The North Bend Eagle


Pioneer Lake asks to handle its own street maintenance

by Nathan Arneal
Published 9/12/18

Street maintenance and storm drains were topics of conversation at the Sept. 4 city council meeting.

Duane Ellermeier of the Pioneer Lake Homeowners Association, which is part of the ground recently annexed by North Bend, asked the council to allow Pioneer Lake to hire and pay for its own road maintenance.

Ellermeier said road maintenance costs about $25 to $30 per lot annually and the homeowners voted to keep the people they currently hire to move snow and road maintenance.

“I don’t know why you’d want to pay for it twice,” councilman Tom Mullally said. “Part of the taxes you’re paying go toward the maintenance. If I were you I’d let it sit for six months and if you don’t like they way we’re doing it, come back and say hey.”

“We have a track record that we’re perfectly happy with,” Ellermeier responded. “We just feel that for no more money that it cost us, that we’d like to know we’re in control.”

City Clerk Theresa Busse reminded Ellermeier that at a previous meeting the city agreed to hire the same people that are currently handling the road maintenance at Pioneer Lake.

“We will take care of it,” Ellermeier said.

Mayor Jeff Kluthe said the city with have its attorney draw up an agreement and wanted to make it clear that Pioneer Lake paying for its own road maintenance would have no bearing on the annexation.

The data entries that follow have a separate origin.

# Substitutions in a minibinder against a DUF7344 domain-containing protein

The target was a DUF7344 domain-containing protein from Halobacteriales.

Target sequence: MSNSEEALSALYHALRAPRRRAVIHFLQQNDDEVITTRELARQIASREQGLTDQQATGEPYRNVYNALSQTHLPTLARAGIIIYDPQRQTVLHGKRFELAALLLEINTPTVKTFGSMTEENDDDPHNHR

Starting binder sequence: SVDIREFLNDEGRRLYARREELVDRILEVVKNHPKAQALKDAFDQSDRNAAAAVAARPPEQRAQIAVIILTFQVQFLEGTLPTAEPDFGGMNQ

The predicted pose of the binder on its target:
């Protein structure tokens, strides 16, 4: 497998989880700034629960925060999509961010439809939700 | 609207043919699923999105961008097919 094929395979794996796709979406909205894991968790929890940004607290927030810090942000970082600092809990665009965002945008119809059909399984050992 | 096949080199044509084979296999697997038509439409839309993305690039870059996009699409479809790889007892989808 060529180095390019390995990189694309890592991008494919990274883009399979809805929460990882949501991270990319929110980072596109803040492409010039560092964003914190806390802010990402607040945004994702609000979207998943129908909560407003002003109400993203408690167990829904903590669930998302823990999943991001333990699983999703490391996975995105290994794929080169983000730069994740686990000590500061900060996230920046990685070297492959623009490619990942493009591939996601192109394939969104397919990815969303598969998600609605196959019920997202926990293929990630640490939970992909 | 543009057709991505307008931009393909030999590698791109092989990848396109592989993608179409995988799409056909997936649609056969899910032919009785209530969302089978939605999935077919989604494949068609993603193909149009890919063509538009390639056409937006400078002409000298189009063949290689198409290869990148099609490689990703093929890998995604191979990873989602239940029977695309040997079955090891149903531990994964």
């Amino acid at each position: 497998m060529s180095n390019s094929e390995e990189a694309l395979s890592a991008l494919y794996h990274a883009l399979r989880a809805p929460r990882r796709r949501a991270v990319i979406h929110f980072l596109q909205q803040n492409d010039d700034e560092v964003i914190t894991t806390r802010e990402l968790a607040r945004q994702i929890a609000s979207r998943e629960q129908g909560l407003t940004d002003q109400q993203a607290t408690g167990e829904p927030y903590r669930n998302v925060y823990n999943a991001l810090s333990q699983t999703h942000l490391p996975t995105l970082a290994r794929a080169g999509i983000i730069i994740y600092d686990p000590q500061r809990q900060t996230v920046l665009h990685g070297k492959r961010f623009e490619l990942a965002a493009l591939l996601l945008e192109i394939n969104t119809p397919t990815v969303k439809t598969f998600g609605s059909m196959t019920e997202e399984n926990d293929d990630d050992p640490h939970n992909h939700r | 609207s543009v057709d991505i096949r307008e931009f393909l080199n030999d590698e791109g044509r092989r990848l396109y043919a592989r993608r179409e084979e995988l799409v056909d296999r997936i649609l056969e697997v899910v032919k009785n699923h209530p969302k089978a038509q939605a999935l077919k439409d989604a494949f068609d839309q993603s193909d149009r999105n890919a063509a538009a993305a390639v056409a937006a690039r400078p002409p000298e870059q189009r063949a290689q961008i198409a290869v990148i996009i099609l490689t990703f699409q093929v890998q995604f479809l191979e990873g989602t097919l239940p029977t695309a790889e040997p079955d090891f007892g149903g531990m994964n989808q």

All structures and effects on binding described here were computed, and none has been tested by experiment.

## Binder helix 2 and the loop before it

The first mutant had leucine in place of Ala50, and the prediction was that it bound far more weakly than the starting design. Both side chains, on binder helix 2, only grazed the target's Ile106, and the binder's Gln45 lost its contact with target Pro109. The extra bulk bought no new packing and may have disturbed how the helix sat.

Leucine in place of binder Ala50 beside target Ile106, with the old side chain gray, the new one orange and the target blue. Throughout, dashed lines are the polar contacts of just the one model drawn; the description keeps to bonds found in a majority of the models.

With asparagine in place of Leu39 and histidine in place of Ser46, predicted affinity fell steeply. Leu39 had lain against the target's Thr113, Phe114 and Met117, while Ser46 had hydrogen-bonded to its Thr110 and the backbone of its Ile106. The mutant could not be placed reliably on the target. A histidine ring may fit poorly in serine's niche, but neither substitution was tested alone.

“If you just want to be happier with the people that you have,” Kluthe said, “then I’m all for that.”

In other business, councilman Tom Mullally suggested the storm drains on the east end of Ninth Street, which he estimated were installed in the ‘30s, be replaced.

The drains have a grate over them that easily gets plugged up with leaves, grass and debris causing water to back up on the street.

Mullally suggested installing a curb-style drain, similar to the drains on east Eighth street or on Main Street by the bank and Corner Cafe. A wider mouth without a grate would drain more water faster he said.

Busse wondered if a larger drain without a grate would be a danger to young kids playing in the water. Mullally said the drain could be made so the opening isn’t tall enough for a child to fit. A similar drain on Eighth Street has a single bar across its opening.

Busse said she would look into pricing.